TASK DIRECTIONS: Your task is to transcribe the entries below exactly, from their first line down to the line containing "A model of the", and to stop there.

[Opening LISTED RECORDS section]

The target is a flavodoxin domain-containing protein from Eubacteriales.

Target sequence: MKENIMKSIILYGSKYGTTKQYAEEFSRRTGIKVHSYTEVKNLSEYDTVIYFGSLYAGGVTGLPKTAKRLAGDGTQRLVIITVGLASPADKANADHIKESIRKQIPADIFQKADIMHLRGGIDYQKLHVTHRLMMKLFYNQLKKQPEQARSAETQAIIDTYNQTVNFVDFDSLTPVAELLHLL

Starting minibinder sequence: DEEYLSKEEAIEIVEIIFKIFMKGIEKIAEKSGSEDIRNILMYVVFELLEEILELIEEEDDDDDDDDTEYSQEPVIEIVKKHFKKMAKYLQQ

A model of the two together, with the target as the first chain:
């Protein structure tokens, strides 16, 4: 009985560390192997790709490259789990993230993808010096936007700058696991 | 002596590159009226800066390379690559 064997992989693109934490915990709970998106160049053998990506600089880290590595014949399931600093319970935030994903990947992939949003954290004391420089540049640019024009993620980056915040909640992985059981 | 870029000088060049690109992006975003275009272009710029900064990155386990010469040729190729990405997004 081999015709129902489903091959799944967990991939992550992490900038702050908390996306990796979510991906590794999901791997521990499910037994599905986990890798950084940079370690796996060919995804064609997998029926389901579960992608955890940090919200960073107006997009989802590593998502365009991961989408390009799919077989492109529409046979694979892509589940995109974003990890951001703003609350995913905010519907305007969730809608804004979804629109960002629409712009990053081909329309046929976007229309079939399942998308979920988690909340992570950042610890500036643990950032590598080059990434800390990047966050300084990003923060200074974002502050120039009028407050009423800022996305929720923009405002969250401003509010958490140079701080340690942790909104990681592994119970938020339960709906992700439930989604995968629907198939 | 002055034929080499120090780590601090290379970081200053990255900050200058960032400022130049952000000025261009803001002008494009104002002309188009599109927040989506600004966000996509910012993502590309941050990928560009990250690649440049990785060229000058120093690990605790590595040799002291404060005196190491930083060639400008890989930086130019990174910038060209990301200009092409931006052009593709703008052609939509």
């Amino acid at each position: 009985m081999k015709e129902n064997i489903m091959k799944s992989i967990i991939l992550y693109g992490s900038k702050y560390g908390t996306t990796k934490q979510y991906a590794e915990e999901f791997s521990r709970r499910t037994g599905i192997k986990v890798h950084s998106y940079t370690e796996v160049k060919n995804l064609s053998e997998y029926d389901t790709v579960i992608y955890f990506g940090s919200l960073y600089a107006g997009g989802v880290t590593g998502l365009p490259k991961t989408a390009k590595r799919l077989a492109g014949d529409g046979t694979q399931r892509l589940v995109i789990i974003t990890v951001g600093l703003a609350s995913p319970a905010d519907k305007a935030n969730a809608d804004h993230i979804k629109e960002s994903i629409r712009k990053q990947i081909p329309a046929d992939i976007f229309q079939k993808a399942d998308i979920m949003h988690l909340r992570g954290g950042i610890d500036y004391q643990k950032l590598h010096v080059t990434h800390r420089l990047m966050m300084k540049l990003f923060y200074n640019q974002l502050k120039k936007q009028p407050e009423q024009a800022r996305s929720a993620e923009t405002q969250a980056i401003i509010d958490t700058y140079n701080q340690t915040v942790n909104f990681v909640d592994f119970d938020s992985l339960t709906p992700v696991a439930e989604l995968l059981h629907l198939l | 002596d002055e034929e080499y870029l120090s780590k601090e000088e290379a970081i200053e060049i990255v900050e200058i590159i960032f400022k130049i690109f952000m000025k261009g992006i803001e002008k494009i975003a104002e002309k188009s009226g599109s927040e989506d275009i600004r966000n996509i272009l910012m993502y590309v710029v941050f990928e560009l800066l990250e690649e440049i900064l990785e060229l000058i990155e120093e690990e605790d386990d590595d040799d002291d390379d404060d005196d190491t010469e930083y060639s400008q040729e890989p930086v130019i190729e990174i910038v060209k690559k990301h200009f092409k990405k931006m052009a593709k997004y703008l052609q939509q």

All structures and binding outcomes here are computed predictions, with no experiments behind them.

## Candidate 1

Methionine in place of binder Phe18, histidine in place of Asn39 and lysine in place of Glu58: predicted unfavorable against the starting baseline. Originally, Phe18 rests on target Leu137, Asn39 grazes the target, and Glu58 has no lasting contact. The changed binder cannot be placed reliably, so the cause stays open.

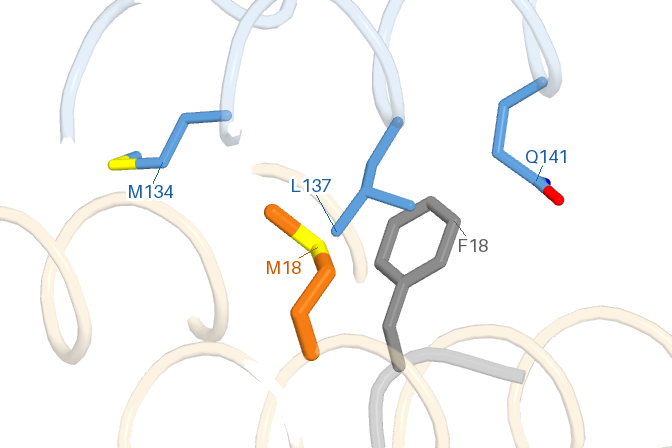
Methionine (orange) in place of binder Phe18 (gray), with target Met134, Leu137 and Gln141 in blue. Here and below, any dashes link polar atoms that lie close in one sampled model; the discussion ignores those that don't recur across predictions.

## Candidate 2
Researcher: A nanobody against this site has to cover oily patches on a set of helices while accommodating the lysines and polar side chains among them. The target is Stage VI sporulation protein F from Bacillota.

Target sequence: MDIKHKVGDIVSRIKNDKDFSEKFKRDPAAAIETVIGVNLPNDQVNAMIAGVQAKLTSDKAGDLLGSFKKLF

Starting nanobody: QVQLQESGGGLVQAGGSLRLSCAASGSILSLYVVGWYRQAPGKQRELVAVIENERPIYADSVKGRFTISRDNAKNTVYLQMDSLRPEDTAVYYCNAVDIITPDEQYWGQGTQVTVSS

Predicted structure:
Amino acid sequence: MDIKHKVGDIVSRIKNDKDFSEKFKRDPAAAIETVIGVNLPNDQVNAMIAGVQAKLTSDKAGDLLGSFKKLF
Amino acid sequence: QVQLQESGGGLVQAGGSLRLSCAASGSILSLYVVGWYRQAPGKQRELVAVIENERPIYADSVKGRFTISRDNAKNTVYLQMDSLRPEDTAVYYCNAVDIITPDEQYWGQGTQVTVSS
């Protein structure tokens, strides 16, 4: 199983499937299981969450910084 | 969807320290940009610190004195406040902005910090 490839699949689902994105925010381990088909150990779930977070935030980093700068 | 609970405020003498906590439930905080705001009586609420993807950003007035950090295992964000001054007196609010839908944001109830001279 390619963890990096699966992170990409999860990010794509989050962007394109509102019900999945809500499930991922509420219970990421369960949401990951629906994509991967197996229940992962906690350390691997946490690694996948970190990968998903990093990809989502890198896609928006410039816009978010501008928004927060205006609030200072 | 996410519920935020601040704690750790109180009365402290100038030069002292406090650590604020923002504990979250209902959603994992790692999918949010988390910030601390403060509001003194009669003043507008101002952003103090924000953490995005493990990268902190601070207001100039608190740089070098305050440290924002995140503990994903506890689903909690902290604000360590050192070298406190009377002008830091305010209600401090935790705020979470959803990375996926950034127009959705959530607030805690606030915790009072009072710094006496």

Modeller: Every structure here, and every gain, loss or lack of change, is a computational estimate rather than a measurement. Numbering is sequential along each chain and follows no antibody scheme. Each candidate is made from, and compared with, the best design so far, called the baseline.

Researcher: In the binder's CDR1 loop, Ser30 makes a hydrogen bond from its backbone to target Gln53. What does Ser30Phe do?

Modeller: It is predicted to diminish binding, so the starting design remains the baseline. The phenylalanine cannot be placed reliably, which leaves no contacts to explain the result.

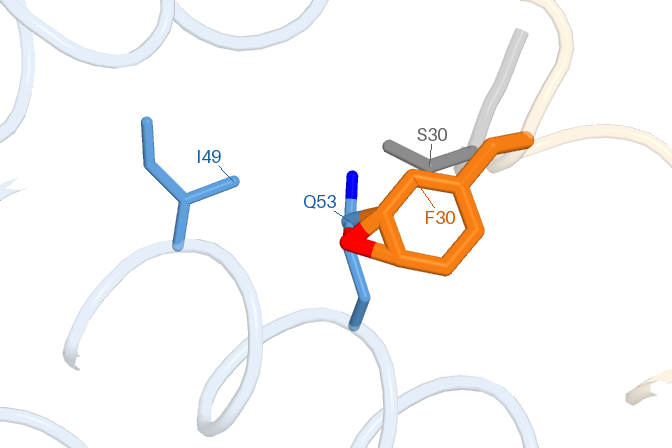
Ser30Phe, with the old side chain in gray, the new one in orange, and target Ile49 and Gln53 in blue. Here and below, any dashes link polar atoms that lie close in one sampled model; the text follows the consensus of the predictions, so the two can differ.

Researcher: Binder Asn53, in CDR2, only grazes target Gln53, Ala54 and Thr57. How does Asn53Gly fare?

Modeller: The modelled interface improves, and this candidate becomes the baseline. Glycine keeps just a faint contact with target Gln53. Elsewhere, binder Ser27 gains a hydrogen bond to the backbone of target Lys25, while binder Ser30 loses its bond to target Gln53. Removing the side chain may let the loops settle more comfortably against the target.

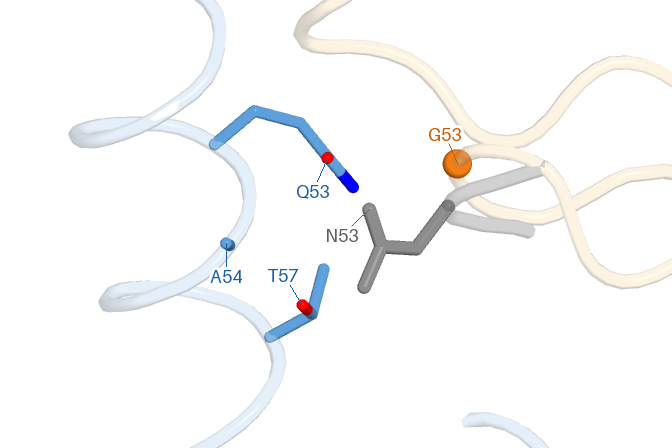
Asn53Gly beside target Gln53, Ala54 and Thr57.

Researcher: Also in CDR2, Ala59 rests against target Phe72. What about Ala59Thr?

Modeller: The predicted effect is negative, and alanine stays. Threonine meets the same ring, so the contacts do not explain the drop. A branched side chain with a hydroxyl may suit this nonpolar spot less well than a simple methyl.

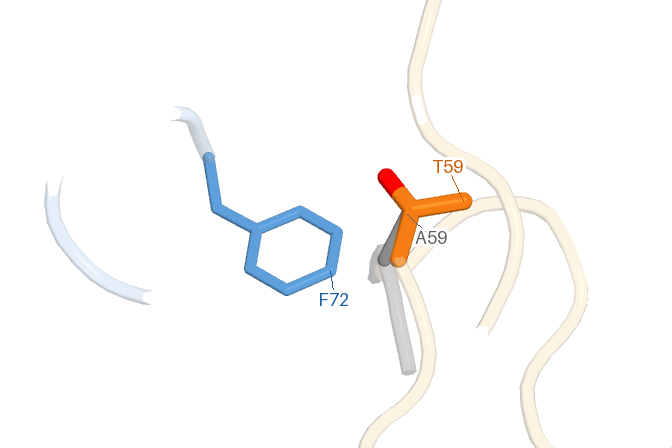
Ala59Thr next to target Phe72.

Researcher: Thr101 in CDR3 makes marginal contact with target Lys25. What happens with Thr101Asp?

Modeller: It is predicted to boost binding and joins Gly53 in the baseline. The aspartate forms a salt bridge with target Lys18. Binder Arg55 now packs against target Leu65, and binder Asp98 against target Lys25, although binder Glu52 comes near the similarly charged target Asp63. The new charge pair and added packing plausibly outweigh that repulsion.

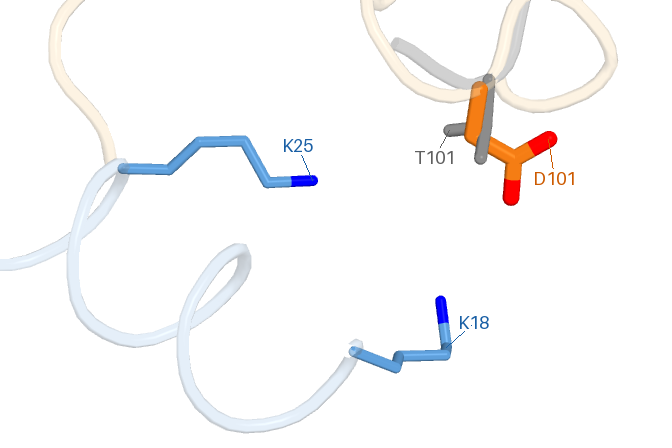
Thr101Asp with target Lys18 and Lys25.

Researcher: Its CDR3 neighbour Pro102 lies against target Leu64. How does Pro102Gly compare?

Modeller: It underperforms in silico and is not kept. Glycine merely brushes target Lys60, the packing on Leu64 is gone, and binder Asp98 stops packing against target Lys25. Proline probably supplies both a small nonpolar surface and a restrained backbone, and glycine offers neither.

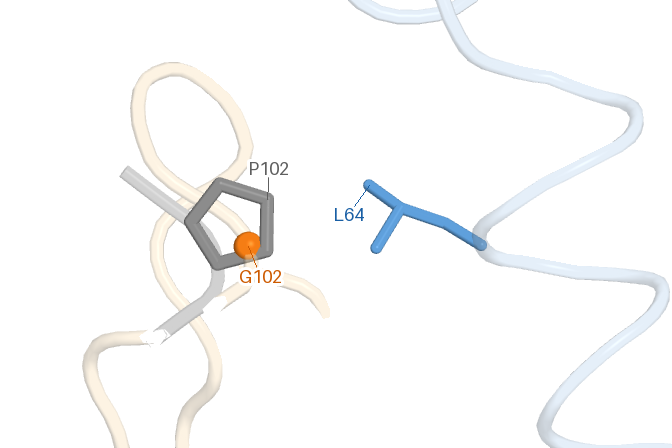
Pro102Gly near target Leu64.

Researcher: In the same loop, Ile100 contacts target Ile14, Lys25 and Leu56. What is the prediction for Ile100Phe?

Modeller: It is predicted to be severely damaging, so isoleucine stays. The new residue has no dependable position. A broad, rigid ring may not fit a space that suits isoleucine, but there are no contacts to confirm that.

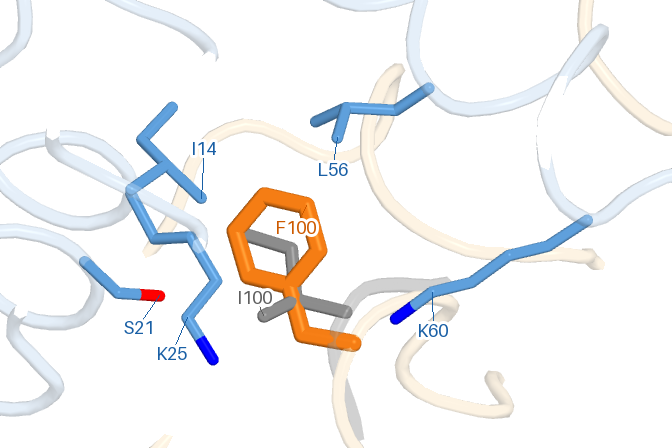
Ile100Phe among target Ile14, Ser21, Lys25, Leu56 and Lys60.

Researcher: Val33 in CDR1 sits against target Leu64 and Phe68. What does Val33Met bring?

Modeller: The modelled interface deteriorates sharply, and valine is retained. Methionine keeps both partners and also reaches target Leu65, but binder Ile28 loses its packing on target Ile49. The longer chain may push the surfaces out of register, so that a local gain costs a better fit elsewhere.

[Closing LISTED RECORDS section]

EXERCISE OUTPUT:
The target is a flavodoxin domain-containing protein from Eubacteriales.

Target sequence: MKENIMKSIILYGSKYGTTKQYAEEFSRRTGIKVHSYTEVKNLSEYDTVIYFGSLYAGGVTGLPKTAKRLAGDGTQRLVIITVGLASPADKANADHIKESIRKQIPADIFQKADIMHLRGGIDYQKLHVTHRLMMKLFYNQLKKQPEQARSAETQAIIDTYNQTVNFVDFDSLTPVAELLHLL

Starting minibinder sequence: DEEYLSKEEAIEIVEIIFKIFMKGIEKIAEKSGSEDIRNILMYVVFELLEEILELIEEEDDDDDDDDTEYSQEPVIEIVKKHFKKMAKYLQQ

A model of the two together, with the target as the first chain:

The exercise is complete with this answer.